The Antoni Miró Research Chair in Contemporary Art was established in 2015 to promote and contribute to the knowledge and dissemination of contemporary art, with a focus on artists from the Valencia Region. Intended as a platform for reflection and debate, the Research Chair also explores the connection between contemporary art, thinking and other artistic disciplines, such as literature, music or cinema, among others.
This year, with the support of the Valencia Region Government, the University of Alicante’s Antoni Miró Research Chair in Contemporary Art launched a grant programme to fund exhibitions. Three grants have been awarded to cover expenses for materials and the publication of catalogues. Between November 2024 and January 2025, there will be three consecutive exhibitions at the UA Museum’s Cub2 hall to show the work of each of the winners: Empar Santamarina, the “Passejades per Xàtiva amb Estellés” group and Claudia Pastomás.
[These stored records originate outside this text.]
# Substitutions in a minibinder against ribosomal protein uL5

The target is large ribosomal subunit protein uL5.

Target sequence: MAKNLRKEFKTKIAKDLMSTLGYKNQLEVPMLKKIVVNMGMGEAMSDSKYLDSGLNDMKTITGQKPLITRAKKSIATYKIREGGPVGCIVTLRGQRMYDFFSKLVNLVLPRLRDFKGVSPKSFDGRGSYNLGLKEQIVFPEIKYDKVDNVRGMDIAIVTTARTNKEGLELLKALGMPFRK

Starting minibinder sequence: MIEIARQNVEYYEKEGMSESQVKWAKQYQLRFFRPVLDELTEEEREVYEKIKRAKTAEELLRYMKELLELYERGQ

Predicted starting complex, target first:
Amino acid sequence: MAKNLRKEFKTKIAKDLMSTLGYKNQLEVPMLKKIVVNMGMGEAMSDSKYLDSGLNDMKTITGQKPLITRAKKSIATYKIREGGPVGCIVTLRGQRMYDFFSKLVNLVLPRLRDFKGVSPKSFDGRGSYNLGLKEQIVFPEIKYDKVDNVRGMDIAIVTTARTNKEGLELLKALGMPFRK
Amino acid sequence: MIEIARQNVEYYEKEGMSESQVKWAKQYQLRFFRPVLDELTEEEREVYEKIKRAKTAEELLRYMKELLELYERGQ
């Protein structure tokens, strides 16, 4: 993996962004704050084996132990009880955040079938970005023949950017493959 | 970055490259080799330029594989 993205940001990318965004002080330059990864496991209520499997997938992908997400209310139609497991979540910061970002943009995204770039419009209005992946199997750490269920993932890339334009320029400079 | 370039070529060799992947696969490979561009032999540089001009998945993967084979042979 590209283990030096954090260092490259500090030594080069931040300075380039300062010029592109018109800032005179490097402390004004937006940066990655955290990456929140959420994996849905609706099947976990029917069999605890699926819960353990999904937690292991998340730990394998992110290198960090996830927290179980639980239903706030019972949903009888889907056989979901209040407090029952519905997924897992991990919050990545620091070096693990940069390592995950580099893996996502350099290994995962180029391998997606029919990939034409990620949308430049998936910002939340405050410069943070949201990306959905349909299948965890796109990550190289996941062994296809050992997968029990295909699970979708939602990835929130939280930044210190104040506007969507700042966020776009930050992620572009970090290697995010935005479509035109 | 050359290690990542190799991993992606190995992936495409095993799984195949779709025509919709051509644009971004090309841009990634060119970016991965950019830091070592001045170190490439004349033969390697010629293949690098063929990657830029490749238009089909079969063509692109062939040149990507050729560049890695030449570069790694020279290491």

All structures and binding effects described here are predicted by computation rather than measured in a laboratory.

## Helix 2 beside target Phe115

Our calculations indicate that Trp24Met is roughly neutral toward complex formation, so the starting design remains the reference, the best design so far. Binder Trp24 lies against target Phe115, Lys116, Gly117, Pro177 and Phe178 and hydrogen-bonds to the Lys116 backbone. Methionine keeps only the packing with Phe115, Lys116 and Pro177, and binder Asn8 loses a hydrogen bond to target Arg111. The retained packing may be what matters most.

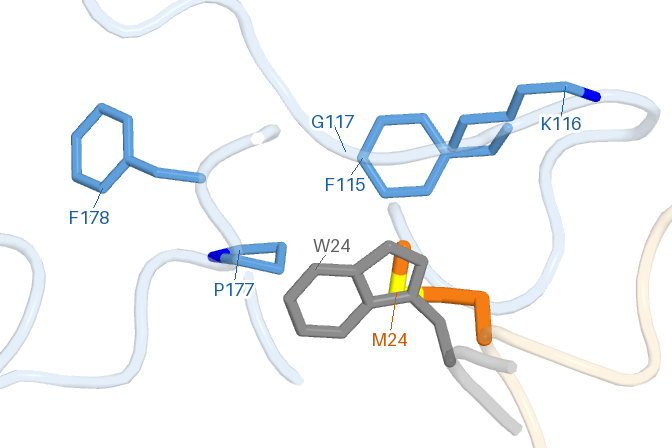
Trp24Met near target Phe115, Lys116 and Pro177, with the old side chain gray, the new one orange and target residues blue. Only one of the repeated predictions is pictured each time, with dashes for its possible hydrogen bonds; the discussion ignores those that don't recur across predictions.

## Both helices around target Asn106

The first of the projects was created by Empar Santamarina. Born in Valencia, where she lives and works, she has a long-standing career as a painter and sculptor, during which her style has evolved from abstract expressionism to minimalistic synthetism. After gaining extensive experience in landscape painting, the artist decided to take an experimental approach, blending different disciplines. At present, she mostly uses mixed techniques, with colour and texture as key elements and the introduction of a wide range of materials in her installations and ephemeral art projects.
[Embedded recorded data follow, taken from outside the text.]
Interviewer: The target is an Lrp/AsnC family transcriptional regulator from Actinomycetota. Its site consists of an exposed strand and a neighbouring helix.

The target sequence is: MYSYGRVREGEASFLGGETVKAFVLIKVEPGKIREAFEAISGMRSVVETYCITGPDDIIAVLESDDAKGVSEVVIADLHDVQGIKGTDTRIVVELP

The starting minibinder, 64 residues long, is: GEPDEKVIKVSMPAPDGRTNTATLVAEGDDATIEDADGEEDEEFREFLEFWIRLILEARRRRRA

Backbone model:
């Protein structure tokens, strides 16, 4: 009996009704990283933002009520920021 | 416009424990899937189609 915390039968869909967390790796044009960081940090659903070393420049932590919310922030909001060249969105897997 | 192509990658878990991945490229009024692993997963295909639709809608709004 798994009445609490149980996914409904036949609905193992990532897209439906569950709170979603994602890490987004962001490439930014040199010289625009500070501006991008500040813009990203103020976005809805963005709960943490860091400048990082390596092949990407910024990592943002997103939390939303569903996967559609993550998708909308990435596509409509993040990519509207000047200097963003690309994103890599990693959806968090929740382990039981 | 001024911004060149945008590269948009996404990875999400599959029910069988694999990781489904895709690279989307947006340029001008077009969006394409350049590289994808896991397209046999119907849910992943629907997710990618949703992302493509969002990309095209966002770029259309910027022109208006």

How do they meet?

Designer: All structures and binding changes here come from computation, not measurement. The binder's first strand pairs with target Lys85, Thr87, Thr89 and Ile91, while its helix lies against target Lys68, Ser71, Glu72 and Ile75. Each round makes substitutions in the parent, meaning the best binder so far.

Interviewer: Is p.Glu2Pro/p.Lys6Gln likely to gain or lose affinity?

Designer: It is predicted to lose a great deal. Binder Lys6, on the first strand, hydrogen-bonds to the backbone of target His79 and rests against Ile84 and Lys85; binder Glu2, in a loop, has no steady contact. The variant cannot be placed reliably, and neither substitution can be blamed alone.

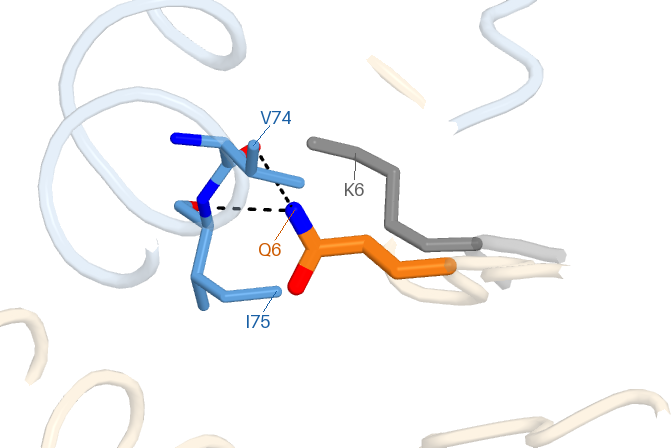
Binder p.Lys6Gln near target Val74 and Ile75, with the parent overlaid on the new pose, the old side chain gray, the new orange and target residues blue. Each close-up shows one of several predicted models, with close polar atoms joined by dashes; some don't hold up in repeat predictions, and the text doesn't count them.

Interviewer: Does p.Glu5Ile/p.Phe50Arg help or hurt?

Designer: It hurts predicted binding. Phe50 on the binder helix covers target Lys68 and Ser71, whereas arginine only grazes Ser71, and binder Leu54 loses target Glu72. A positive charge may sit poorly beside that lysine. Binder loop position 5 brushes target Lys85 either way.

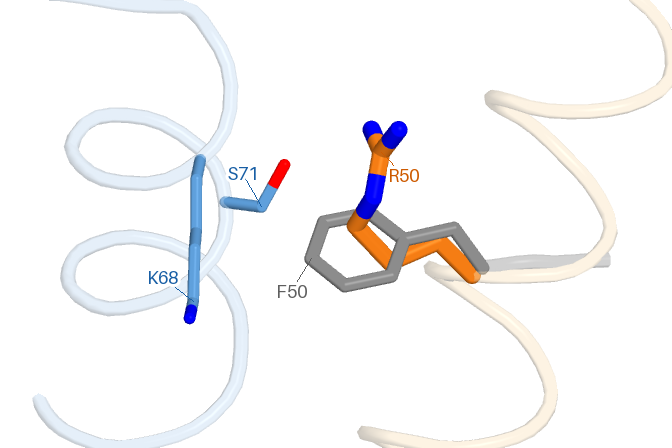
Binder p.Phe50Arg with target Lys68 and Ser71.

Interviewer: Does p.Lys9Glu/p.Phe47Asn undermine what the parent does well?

Over the last few years, she has combined aspects of painting and volume to build her aesthetic discourse. This formal experience allows her to explore the tactile and visual qualities of materials, seen as artistic elements that are significant in themselves – nothing in them alludes to the creation of any kind of space, whether real or fictitious, in line with trends in optical art and kinetic art.
In EN CLAU FEMENINA (Som humans perquè som art) [A female perspective (We are humans because we are art)], Empar Santamarina blends different types of languages, two- and three-dimensional approaches and multiple art forms: installation, painting, sculpture and drawing. With these tools, she develops diverse spatial identities from a female perspective.
The artist is part of a cultural movement that hopes to shed light on women’s silent and silenced work in domestic environments and how they have contributed to creating the “home of time”. Through her experiments, principles of painting and volume are merged together into a consistent aesthetic discourse. Empar’s visual works are intended to open a dialogue between viewer, form and content.